The latest epic by Oscar-winning director István (Mephisto) Szabó is a sprawling, rollicking, intermittently gripping tale centred on the Sonnenschein ("Sunshine") family. They are a not-so-merry band of Hungarian Jews who struggle together through one assimilation-driven name change, two world wars and three brilliant, neurotic father figures... all of whom are played, in three strikingly different variants of the same basic performance, by fellow Oscar-winner Ralph Fiennes. Man, that's some three-hour ride.
Of course, it can get a little wearing, and Fiennes is a big part of that wear and tear. Right from his initial role onward -- as Judge Ignatz Sonnenschein, the first family member to change his unwieldy but poetic given name to the more Hungarian-friendly Sors -- Fiennes is dashing but difficult, the blindly ambitious zealot who brings down each successive generation. He's the unwitting death wish at the heart of his family's successes and downfalls, the embodiment of a curse levelled against them for daring to seize power by abandoning their faith.
As a result, he's also not exactly a real fun fellow to spend 180 solid minutes with, in any of his incarnations. Which is why you'll quickly thank God for the presence of Jennifer Ehle and her real-life mother, Rosemary Harris, who share the role of Ignatz's adopted sister and eventual widow Valerie, the Sonnenscheins' unsinkable matriarch.

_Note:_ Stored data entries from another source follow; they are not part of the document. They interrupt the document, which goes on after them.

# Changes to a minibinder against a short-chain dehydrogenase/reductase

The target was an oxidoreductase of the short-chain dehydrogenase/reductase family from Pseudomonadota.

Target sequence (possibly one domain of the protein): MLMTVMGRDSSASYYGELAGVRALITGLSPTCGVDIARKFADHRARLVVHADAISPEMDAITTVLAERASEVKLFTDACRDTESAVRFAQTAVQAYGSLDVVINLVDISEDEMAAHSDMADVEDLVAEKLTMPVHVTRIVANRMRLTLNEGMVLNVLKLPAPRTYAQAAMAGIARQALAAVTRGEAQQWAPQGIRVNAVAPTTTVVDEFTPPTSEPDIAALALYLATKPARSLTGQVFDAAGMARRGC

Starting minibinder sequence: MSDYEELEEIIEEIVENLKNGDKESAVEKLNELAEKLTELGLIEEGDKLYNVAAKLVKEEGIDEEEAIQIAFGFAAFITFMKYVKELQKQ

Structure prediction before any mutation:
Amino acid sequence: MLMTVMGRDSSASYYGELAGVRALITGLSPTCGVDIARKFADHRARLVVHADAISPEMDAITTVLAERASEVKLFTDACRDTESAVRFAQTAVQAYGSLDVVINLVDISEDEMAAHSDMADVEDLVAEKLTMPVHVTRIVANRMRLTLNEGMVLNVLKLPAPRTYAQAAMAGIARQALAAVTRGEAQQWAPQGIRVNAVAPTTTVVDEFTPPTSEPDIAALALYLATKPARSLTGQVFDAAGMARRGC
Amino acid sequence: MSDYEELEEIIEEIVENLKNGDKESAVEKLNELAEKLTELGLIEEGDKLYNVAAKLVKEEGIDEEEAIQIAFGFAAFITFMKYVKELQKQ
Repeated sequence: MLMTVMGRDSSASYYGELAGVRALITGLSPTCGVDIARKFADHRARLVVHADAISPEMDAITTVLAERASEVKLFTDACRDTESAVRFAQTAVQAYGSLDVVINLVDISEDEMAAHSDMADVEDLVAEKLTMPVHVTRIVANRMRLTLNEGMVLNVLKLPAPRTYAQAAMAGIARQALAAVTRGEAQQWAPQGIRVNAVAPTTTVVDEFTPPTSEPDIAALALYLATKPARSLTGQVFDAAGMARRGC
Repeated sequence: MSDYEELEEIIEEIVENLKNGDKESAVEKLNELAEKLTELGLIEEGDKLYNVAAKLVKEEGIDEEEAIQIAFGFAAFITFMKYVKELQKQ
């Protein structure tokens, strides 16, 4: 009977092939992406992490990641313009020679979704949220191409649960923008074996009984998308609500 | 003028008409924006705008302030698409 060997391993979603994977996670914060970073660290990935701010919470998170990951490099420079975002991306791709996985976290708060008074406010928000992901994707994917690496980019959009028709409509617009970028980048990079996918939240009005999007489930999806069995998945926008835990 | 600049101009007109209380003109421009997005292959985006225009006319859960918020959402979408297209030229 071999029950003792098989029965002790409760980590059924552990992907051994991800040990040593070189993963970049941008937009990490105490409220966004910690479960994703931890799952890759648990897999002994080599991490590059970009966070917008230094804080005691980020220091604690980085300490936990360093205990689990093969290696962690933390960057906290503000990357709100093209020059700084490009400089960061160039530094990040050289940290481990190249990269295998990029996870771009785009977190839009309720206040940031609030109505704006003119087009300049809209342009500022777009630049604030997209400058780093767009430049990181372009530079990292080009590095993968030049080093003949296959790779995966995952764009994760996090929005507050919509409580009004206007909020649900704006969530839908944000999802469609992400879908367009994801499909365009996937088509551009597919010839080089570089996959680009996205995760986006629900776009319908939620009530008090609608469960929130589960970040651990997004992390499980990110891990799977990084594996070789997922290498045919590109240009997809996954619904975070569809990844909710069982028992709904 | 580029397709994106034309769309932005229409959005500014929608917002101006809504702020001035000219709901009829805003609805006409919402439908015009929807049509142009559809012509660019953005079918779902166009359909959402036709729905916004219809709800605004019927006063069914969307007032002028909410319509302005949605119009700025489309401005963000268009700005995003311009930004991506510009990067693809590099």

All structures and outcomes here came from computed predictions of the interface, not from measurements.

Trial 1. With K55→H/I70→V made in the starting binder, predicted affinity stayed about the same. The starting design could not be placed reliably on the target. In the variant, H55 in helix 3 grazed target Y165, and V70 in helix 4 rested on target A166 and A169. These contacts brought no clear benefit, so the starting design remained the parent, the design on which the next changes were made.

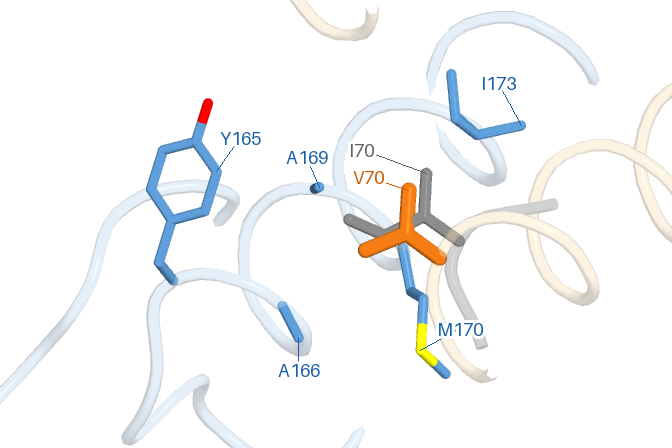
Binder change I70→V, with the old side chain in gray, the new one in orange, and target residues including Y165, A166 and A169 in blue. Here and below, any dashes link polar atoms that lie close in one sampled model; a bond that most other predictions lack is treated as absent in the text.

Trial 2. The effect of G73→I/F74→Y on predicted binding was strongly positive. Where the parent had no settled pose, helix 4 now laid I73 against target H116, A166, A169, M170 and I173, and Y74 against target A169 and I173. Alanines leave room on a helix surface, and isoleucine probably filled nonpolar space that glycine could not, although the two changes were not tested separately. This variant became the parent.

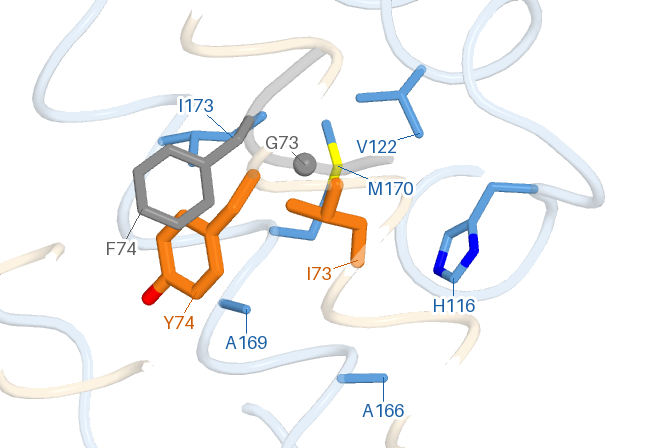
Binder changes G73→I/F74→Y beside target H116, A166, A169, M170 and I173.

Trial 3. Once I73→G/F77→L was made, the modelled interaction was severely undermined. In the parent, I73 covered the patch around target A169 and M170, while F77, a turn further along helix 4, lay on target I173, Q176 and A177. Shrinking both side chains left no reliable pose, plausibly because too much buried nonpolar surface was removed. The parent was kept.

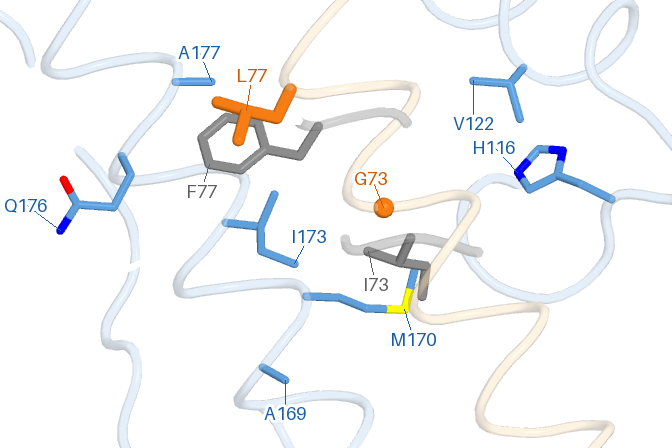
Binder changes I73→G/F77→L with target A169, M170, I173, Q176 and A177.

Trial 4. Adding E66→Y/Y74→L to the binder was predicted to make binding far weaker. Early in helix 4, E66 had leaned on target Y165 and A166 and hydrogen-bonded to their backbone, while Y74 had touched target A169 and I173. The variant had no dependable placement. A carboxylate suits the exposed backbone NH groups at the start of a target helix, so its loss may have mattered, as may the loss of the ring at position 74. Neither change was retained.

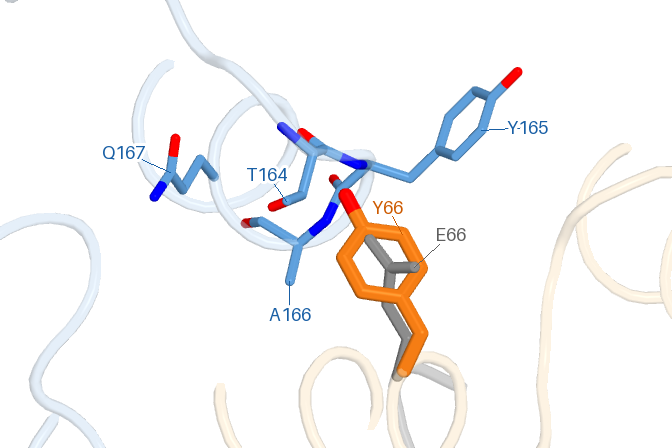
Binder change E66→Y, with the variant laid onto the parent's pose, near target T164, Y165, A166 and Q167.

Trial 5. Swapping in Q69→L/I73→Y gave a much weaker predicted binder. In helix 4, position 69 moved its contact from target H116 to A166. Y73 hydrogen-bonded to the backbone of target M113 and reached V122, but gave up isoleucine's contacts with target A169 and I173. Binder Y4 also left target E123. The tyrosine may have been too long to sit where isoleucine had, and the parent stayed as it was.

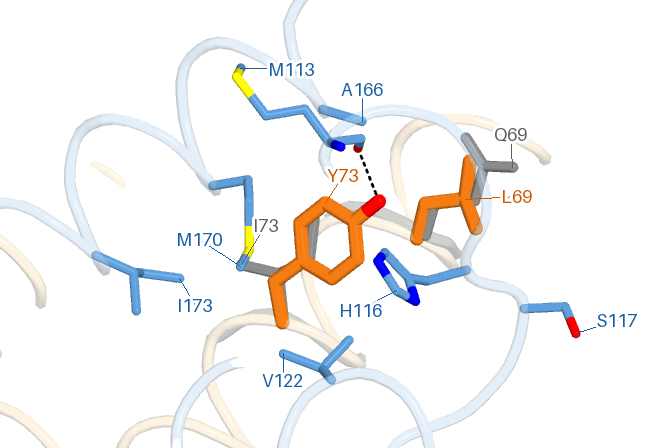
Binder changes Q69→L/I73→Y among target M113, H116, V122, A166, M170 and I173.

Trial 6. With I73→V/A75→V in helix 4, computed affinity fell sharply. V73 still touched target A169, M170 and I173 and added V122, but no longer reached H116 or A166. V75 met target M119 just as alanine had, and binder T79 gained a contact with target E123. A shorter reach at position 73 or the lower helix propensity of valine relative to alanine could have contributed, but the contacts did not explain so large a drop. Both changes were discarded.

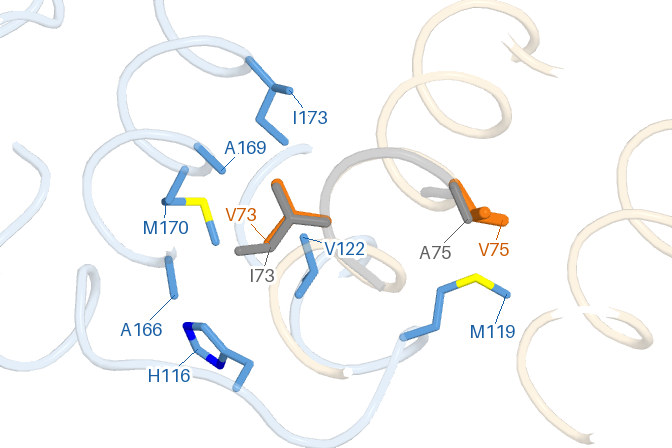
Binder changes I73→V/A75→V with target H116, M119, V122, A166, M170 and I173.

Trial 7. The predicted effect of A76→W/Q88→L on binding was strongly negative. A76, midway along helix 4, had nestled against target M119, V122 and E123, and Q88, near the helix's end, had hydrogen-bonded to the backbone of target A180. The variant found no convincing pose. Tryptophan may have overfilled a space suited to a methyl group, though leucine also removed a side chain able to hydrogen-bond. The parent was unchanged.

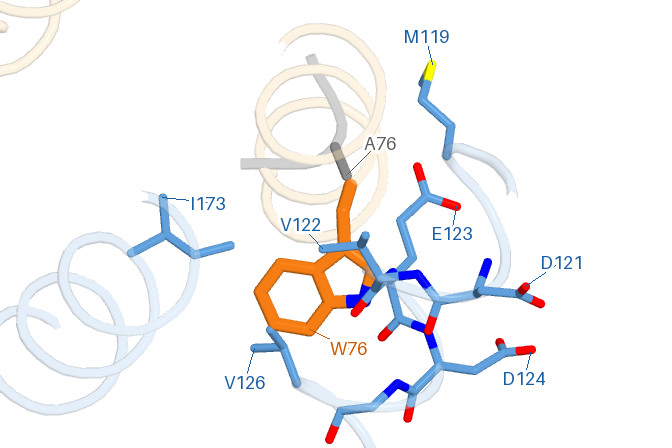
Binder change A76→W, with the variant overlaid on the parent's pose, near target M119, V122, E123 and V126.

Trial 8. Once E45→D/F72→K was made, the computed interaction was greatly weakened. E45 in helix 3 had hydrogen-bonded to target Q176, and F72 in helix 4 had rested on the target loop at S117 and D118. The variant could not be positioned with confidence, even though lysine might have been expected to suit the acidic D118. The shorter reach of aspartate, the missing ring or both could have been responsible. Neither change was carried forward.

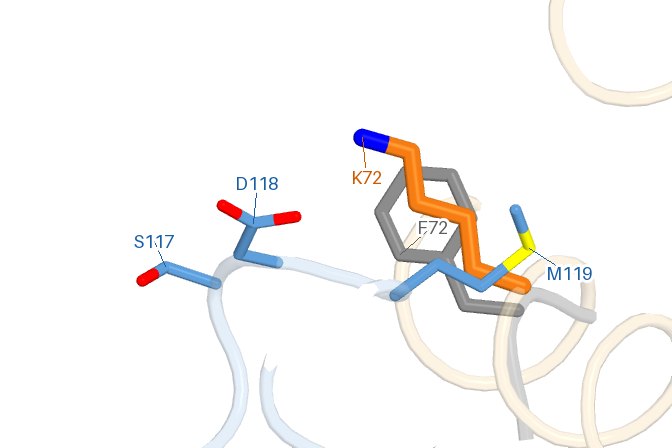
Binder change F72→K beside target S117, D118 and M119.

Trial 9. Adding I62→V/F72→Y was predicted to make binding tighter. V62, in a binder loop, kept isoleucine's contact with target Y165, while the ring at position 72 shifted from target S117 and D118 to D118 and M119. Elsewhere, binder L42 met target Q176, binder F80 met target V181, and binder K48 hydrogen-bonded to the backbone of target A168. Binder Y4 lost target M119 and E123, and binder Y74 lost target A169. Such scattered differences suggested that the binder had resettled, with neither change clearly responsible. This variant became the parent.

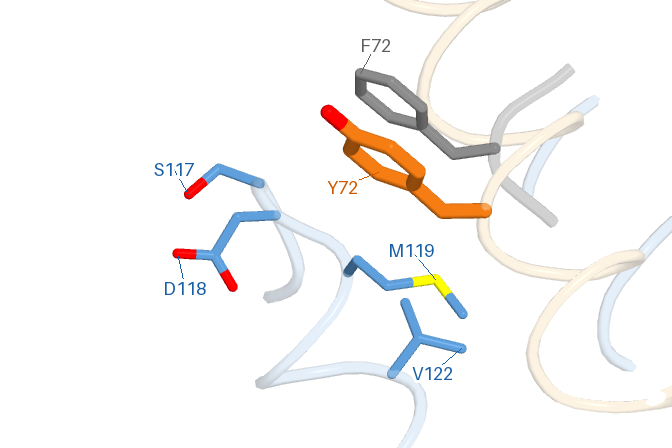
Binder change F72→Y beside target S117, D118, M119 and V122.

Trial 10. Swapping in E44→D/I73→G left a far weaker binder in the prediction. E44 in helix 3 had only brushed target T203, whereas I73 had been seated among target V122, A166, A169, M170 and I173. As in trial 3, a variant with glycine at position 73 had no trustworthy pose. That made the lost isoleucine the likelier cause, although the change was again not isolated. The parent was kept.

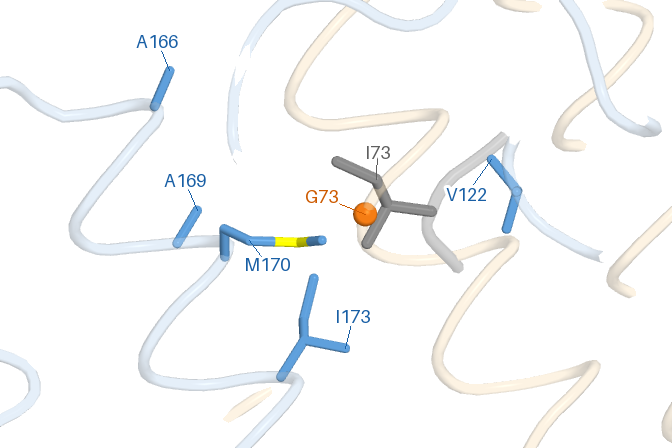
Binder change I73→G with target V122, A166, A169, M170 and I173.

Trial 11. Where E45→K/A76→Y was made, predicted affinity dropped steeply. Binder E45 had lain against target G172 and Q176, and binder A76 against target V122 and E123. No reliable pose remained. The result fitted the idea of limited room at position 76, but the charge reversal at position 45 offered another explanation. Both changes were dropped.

This is a woman as jam-packed with the indiscriminate love of life as Fiennes' obsessives are unable to appreciate it, especially whenever it touches their cold hearts with political -- or sexual -- enthusiasm.
Constantly juggling these two extremes, Sunshine's historical reference-heavy narrative walks a fine line between novelistic tragedy and comically overstated melodrama, falling down on the job more than once. Still, it has a pleasant surfeit of the two main qualities far too many films lack these days -- ambition and passion. Much like the Sonnenscheins themselves.